*WHAT TO PRODUCE:* Under this task are some entries; return every one of them exactly.

*EXTRACTED MATERIAL:*
* * * * *

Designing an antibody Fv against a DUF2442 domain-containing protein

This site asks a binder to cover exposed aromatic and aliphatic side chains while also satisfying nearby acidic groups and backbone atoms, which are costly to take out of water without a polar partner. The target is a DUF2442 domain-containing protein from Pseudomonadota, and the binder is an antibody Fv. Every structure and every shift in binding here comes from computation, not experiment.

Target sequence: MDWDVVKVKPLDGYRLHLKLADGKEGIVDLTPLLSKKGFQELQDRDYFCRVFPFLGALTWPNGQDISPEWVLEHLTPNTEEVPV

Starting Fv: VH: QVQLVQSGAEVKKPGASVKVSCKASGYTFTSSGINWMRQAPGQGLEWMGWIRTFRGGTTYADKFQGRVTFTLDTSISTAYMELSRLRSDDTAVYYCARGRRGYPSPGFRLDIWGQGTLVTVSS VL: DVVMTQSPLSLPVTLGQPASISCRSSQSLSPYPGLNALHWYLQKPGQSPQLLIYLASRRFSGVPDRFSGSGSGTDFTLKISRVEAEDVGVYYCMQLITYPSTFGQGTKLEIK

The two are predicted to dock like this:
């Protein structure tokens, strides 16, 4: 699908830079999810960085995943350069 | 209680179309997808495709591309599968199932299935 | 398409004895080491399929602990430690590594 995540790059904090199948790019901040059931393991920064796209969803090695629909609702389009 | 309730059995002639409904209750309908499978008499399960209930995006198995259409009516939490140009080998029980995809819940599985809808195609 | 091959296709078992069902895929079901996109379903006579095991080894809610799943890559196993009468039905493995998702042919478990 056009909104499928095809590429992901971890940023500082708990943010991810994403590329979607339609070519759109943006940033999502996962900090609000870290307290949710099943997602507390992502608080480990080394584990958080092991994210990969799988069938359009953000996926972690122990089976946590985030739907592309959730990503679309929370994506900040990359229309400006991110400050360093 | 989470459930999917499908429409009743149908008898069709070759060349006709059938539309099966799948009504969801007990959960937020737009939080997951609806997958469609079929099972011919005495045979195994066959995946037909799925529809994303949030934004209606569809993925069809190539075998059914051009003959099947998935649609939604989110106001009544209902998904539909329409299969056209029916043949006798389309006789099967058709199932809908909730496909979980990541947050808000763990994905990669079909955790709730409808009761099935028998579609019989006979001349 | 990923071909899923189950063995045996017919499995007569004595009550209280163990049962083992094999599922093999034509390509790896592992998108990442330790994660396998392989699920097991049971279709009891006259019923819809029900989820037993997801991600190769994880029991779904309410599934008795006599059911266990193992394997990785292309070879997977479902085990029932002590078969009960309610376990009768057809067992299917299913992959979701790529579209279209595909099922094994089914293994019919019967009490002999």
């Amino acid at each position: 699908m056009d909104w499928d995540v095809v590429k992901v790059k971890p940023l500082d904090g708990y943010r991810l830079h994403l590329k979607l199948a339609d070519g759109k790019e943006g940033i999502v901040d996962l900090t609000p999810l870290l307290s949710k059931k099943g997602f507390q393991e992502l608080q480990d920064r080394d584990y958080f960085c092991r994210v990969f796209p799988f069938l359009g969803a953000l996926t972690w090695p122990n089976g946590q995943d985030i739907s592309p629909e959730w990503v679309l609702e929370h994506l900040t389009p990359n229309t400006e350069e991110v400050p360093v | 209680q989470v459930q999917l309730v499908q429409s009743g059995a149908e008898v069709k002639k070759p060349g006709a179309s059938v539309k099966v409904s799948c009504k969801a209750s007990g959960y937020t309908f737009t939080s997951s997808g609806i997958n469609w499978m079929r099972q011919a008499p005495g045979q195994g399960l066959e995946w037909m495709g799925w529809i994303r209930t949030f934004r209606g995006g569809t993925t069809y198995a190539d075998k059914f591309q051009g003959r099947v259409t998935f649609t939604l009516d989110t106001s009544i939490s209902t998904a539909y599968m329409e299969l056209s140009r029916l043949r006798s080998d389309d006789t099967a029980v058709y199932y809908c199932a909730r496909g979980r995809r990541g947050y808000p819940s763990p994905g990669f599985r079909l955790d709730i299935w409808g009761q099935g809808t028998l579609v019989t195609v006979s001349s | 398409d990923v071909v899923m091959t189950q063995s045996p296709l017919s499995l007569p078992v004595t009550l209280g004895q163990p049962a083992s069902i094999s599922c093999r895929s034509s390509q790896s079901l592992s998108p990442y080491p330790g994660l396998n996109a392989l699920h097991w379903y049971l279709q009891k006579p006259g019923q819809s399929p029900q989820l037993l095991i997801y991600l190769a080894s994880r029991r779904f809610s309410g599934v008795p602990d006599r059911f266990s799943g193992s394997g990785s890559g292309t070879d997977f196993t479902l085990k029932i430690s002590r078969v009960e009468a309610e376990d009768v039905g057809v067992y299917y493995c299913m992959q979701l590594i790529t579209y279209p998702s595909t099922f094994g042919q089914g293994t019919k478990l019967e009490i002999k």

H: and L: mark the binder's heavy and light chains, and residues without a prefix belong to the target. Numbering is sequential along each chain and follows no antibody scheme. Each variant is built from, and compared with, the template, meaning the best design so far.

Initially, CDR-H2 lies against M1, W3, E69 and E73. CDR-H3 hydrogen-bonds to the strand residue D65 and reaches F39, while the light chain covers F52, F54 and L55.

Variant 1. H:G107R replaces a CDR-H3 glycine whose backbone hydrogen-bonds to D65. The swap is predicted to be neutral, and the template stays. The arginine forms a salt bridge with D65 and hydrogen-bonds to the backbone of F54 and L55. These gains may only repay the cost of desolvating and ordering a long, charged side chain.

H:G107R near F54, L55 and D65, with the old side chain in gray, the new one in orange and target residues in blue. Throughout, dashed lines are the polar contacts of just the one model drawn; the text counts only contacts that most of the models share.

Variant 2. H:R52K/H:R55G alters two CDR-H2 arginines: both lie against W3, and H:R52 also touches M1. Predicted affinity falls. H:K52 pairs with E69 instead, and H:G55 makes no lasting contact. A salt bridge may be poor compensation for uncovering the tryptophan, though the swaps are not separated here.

* * * * *

*RESPONSE:*
Designing an antibody Fv against a DUF2442 domain-containing protein

This site asks a binder to cover exposed aromatic and aliphatic side chains while also satisfying nearby acidic groups and backbone atoms, which are costly to take out of water without a polar partner. The target is a DUF2442 domain-containing protein from Pseudomonadota, and the binder is an antibody Fv. Every structure and every shift in binding here comes from computation, not experiment.

Target sequence: MDWDVVKVKPLDGYRLHLKLADGKEGIVDLTPLLSKKGFQELQDRDYFCRVFPFLGALTWPNGQDISPEWVLEHLTPNTEEVPV

Starting Fv: VH: QVQLVQSGAEVKKPGASVKVSCKASGYTFTSSGINWMRQAPGQGLEWMGWIRTFRGGTTYADKFQGRVTFTLDTSISTAYMELSRLRSDDTAVYYCARGRRGYPSPGFRLDIWGQGTLVTVSS VL: DVVMTQSPLSLPVTLGQPASISCRSSQSLSPYPGLNALHWYLQKPGQSPQLLIYLASRRFSGVPDRFSGSGSGTDFTLKISRVEAEDVGVYYCMQLITYPSTFGQGTKLEIK

The two are predicted to dock like this:
């Protein structure tokens, strides 16, 4: 699908830079999810960085995943350069 | 209680179309997808495709591309599968199932299935 | 398409004895080491399929602990430690590594 995540790059904090199948790019901040059931393991920064796209969803090695629909609702389009 | 309730059995002639409904209750309908499978008499399960209930995006198995259409009516939490140009080998029980995809819940599985809808195609 | 091959296709078992069902895929079901996109379903006579095991080894809610799943890559196993009468039905493995998702042919478990 056009909104499928095809590429992901971890940023500082708990943010991810994403590329979607339609070519759109943006940033999502996962900090609000870290307290949710099943997602507390992502608080480990080394584990958080092991994210990969799988069938359009953000996926972690122990089976946590985030739907592309959730990503679309929370994506900040990359229309400006991110400050360093 | 989470459930999917499908429409009743149908008898069709070759060349006709059938539309099966799948009504969801007990959960937020737009939080997951609806997958469609079929099972011919005495045979195994066959995946037909799925529809994303949030934004209606569809993925069809190539075998059914051009003959099947998935649609939604989110106001009544209902998904539909329409299969056209029916043949006798389309006789099967058709199932809908909730496909979980990541947050808000763990994905990669079909955790709730409808009761099935028998579609019989006979001349 | 990923071909899923189950063995045996017919499995007569004595009550209280163990049962083992094999599922093999034509390509790896592992998108990442330790994660396998392989699920097991049971279709009891006259019923819809029900989820037993997801991600190769994880029991779904309410599934008795006599059911266990193992394997990785292309070879997977479902085990029932002590078969009960309610376990009768057809067992299917299913992959979701790529579209279209595909099922094994089914293994019919019967009490002999």
């Amino acid at each position: 699908m056009d909104w499928d995540v095809v590429k992901v790059k971890p940023l500082d904090g708990y943010r991810l830079h994403l590329k979607l199948a339609d070519g759109k790019e943006g940033i999502v901040d996962l900090t609000p999810l870290l307290s949710k059931k099943g997602f507390q393991e992502l608080q480990d920064r080394d584990y958080f960085c092991r994210v990969f796209p799988f069938l359009g969803a953000l996926t972690w090695p122990n089976g946590q995943d985030i739907s592309p629909e959730w990503v679309l609702e929370h994506l900040t389009p990359n229309t400006e350069e991110v400050p360093v | 209680q989470v459930q999917l309730v499908q429409s009743g059995a149908e008898v069709k002639k070759p060349g006709a179309s059938v539309k099966v409904s799948c009504k969801a209750s007990g959960y937020t309908f737009t939080s997951s997808g609806i997958n469609w499978m079929r099972q011919a008499p005495g045979q195994g399960l066959e995946w037909m495709g799925w529809i994303r209930t949030f934004r209606g995006g569809t993925t069809y198995a190539d075998k059914f591309q051009g003959r099947v259409t998935f649609t939604l009516d989110t106001s009544i939490s209902t998904a539909y599968m329409e299969l056209s140009r029916l043949r006798s080998d389309d006789t099967a029980v058709y199932y809908c199932a909730r496909g979980r995809r990541g947050y808000p819940s763990p994905g990669f599985r079909l955790d709730i299935w409808g009761q099935g809808t028998l579609v019989t195609v006979s001349s | 398409d990923v071909v899923m091959t189950q063995s045996p296709l017919s499995l007569p078992v004595t009550l209280g004895q163990p049962a083992s069902i094999s599922c093999r895929s034509s390509q790896s079901l592992s998108p990442y080491p330790g994660l396998n996109a392989l699920h097991w379903y049971l279709q009891k006579p006259g019923q819809s399929p029900q989820l037993l095991i997801y991600l190769a080894s994880r029991r779904f809610s309410g599934v008795p602990d006599r059911f266990s799943g193992s394997g990785s890559g292309t070879d997977f196993t479902l085990k029932i430690s002590r078969v009960e009468a309610e376990d009768v039905g057809v067992y299917y493995c299913m992959q979701l590594i790529t579209y279209p998702s595909t099922f094994g042919q089914g293994t019919k478990l019967e009490i002999k």

H: and L: mark the binder's heavy and light chains, and residues without a prefix belong to the target. Numbering is sequential along each chain and follows no antibody scheme. Each variant is built from, and compared with, the template, meaning the best design so far.

Initially, CDR-H2 lies against M1, W3, E69 and E73. CDR-H3 hydrogen-bonds to the strand residue D65 and reaches F39, while the light chain covers F52, F54 and L55.

Variant 1. H:G107R replaces a CDR-H3 glycine whose backbone hydrogen-bonds to D65. The swap is predicted to be neutral, and the template stays. The arginine forms a salt bridge with D65 and hydrogen-bonds to the backbone of F54 and L55. These gains may only repay the cost of desolvating and ordering a long, charged side chain.

H:G107R near F54, L55 and D65, with the old side chain in gray, the new one in orange and target residues in blue. Throughout, dashed lines are the polar contacts of just the one model drawn; the text counts only contacts that most of the models share.

Variant 2. H:R52K/H:R55G alters two CDR-H2 arginines: both lie against W3, and H:R52 also touches M1. Predicted affinity falls. H:K52 pairs with E69 instead, and H:G55 makes no lasting contact. A salt bridge may be poor compensation for uncovering the tryptophan, though the swaps are not separated here.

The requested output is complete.